White Roses for Your Loss

White Roses for Your Loss
May You be Comforted During this time of Grief

Thursday, July 11, 2013

Two more parents loose a child...a baby boy

Everytime I hear about such news, I feel that stabbing wrenching pain deep within my heart and soul. I know, the sleepless nights, the days when getting out of bed is impossible, the wanting so desperately to awake from the nightmare--the realization that this bed, chair, desk, crib, and life will be empty. Nothing will ever fill that void, not ever! My advice is mostly to those who are wanting to give comfort; just listen--it's that easy!

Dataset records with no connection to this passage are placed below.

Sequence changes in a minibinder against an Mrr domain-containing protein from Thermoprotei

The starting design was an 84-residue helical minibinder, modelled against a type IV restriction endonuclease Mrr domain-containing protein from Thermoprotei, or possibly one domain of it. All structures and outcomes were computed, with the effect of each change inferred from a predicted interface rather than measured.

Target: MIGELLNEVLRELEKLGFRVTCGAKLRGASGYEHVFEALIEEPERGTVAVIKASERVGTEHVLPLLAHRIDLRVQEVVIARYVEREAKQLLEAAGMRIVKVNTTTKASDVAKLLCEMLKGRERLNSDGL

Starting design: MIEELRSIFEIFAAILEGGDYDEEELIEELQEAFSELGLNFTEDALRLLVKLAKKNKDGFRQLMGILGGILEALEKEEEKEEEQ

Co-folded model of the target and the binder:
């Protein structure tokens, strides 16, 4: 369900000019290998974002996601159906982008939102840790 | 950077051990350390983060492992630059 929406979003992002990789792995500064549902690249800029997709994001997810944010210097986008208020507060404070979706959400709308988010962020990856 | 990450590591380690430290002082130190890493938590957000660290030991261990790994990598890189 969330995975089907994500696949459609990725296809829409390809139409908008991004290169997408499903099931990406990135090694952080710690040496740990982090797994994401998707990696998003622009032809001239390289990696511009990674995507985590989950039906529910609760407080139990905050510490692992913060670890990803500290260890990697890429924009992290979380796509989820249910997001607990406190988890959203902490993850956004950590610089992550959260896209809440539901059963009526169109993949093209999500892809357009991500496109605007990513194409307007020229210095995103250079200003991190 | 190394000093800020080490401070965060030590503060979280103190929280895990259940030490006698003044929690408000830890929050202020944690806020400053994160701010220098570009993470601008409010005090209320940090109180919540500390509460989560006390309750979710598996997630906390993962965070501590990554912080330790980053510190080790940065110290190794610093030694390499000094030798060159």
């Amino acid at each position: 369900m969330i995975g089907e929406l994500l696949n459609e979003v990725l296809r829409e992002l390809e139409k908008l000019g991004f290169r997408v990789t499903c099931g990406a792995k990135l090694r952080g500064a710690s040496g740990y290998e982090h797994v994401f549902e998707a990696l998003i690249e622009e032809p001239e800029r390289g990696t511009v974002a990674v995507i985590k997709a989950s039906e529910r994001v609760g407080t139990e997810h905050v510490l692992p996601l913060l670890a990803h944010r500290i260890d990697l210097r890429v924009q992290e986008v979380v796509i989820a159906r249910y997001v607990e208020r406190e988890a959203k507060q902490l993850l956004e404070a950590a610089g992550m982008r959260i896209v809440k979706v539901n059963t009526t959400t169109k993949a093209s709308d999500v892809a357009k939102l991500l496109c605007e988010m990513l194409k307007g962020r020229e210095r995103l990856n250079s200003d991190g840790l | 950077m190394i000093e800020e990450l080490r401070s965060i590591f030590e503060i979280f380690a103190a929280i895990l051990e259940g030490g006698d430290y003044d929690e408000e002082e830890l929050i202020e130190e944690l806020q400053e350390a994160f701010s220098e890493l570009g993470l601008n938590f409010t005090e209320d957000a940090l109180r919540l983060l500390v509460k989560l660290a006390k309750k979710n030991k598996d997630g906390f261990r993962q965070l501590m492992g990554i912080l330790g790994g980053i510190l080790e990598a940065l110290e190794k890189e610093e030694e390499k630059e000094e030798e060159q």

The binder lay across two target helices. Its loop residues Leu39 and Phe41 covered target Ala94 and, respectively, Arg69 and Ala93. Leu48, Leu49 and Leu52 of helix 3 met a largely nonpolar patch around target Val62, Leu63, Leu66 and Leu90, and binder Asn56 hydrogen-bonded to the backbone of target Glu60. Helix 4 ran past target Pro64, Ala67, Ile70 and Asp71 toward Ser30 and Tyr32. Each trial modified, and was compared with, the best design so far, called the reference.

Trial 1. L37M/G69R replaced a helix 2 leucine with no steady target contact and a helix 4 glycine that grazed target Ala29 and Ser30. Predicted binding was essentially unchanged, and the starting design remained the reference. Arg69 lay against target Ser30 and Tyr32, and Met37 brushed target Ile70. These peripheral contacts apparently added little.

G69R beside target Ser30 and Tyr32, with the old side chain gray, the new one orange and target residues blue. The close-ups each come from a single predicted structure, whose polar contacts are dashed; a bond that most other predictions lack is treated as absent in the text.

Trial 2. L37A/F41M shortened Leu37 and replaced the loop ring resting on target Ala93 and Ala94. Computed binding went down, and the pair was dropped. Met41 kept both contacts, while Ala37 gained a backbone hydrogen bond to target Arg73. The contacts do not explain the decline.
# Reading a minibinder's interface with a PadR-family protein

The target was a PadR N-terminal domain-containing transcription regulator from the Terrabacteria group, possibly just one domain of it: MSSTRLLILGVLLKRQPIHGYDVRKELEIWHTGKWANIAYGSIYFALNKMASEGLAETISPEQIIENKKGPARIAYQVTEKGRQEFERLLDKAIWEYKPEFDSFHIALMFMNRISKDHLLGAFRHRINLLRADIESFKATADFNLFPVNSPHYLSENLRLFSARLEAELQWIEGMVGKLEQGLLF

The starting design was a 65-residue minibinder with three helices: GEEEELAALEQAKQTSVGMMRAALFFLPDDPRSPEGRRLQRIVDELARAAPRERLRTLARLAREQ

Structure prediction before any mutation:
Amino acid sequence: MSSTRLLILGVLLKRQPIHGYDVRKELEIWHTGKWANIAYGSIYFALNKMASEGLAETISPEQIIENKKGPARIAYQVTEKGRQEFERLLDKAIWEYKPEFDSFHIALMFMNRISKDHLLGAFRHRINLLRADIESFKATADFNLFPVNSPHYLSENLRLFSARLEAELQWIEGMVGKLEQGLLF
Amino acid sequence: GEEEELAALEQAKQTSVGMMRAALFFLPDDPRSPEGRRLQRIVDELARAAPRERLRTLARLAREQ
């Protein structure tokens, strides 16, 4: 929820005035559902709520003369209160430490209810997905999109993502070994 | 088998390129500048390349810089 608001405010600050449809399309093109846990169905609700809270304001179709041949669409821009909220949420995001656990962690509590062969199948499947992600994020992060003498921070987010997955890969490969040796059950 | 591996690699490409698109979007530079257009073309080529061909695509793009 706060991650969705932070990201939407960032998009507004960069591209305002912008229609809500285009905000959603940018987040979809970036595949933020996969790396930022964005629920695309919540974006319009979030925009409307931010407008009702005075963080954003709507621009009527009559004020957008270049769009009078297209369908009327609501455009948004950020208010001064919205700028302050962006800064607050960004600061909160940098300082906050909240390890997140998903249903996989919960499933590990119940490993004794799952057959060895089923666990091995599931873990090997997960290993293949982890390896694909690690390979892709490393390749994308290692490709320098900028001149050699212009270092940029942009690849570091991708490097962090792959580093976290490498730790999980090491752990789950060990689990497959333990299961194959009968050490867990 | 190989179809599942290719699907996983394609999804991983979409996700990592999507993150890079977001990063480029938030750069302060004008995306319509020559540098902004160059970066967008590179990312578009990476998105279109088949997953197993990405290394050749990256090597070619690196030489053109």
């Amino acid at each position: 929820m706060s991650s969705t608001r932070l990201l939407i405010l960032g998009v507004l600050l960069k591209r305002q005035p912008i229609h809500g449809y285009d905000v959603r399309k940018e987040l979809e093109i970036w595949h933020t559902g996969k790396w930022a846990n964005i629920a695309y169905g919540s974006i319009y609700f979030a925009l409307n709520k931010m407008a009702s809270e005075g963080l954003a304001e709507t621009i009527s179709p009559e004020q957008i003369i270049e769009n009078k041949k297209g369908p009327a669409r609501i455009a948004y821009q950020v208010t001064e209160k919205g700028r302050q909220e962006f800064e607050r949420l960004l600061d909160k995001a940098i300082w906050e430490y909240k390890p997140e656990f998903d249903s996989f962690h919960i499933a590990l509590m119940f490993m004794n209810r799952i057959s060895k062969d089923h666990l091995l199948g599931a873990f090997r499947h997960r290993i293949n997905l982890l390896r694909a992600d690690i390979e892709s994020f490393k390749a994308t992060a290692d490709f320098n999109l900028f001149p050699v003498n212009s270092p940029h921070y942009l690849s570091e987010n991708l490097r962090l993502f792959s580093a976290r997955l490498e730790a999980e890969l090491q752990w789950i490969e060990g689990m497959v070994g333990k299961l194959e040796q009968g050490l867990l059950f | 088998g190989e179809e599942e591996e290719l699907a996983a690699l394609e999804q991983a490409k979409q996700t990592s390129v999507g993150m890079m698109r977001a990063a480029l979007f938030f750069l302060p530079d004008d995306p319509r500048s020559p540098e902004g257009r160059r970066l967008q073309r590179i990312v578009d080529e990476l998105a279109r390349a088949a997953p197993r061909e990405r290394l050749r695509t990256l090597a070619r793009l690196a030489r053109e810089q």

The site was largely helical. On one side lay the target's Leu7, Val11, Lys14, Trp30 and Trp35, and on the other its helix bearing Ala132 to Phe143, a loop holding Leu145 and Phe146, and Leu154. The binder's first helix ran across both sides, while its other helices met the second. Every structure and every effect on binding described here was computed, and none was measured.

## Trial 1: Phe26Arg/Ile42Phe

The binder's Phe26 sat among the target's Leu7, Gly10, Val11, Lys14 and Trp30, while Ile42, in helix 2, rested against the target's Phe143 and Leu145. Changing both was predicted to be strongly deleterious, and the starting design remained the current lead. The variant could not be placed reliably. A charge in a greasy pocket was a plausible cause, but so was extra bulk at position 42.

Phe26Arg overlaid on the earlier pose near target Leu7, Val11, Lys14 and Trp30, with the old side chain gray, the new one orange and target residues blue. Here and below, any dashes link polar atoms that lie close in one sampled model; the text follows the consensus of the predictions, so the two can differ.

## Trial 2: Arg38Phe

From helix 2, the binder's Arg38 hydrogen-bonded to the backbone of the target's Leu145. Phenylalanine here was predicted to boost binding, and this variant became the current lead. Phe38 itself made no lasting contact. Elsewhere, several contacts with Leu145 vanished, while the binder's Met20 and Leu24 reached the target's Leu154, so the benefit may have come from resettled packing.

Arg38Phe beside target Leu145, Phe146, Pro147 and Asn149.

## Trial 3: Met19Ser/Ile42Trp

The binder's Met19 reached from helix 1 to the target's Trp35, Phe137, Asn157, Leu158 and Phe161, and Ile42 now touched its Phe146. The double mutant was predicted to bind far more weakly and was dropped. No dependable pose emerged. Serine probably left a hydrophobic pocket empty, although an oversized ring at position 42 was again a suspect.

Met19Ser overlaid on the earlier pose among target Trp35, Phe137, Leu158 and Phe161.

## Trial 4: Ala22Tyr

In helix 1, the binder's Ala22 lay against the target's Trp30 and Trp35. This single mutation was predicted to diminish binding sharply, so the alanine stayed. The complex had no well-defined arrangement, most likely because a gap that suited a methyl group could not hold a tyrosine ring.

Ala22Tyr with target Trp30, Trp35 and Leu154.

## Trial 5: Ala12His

Don't hand out the old cliches as if they are the only thing you feel is right to say. Look, this baby is their baby, not yours, you can only imagine what it might feel like, but that is it! Telling the parents that this was all for the best is no comfort what so ever! Telling them the child is happier and safer now, is well....heart shattering and unfeeling! To a parent, the ONLY good place, safe place, happy place is in thier arms. Oh, I'm not negating the power and the love of God (whichever you beleive in) I'm just letting you know, to have a child ripped from our lives and hearts is so utterly unthinkable, so painful, so heart and soul crushing. Do you want to say the right thing? Just say I'm sorry-- Listen to the mom or dad talk on about their baby...it validates the existance and the knowledge that our baby was here it also makes them cry...so if crying bothers you--GET OVER IT! We do cry...we cry for hours on end, we sob in the bathtub, while driving, while looking over at the empty bed..we will cry. DO NOT insist they give all the child's belongings away Do not ask them if they are over it yet? Do not EVER expect that your friend or family member will ever be the same as before-- this horrible moment changes us forever! It has been fifiteen years for me, YES, I still sob uncontrolably, just not as often anymore. I celebrate my son's birthday and his heaven date too. I remember him at holidays by literaly shopping for him and then, I find a worthy cause to donate it to. I buy a cake, balloons, make his favorite food; my family comes over and we sit and talk about his life--it did happen you know, he was with us once. One more little item I wish to share, if by some chance, you find the child's clothes, and you can smell him or her on them...pleade don't be sweet and wash them. Put them in a sealed container and put it under mommy's pillow. ( let her know of course.) Scents are very strong, and we need them too.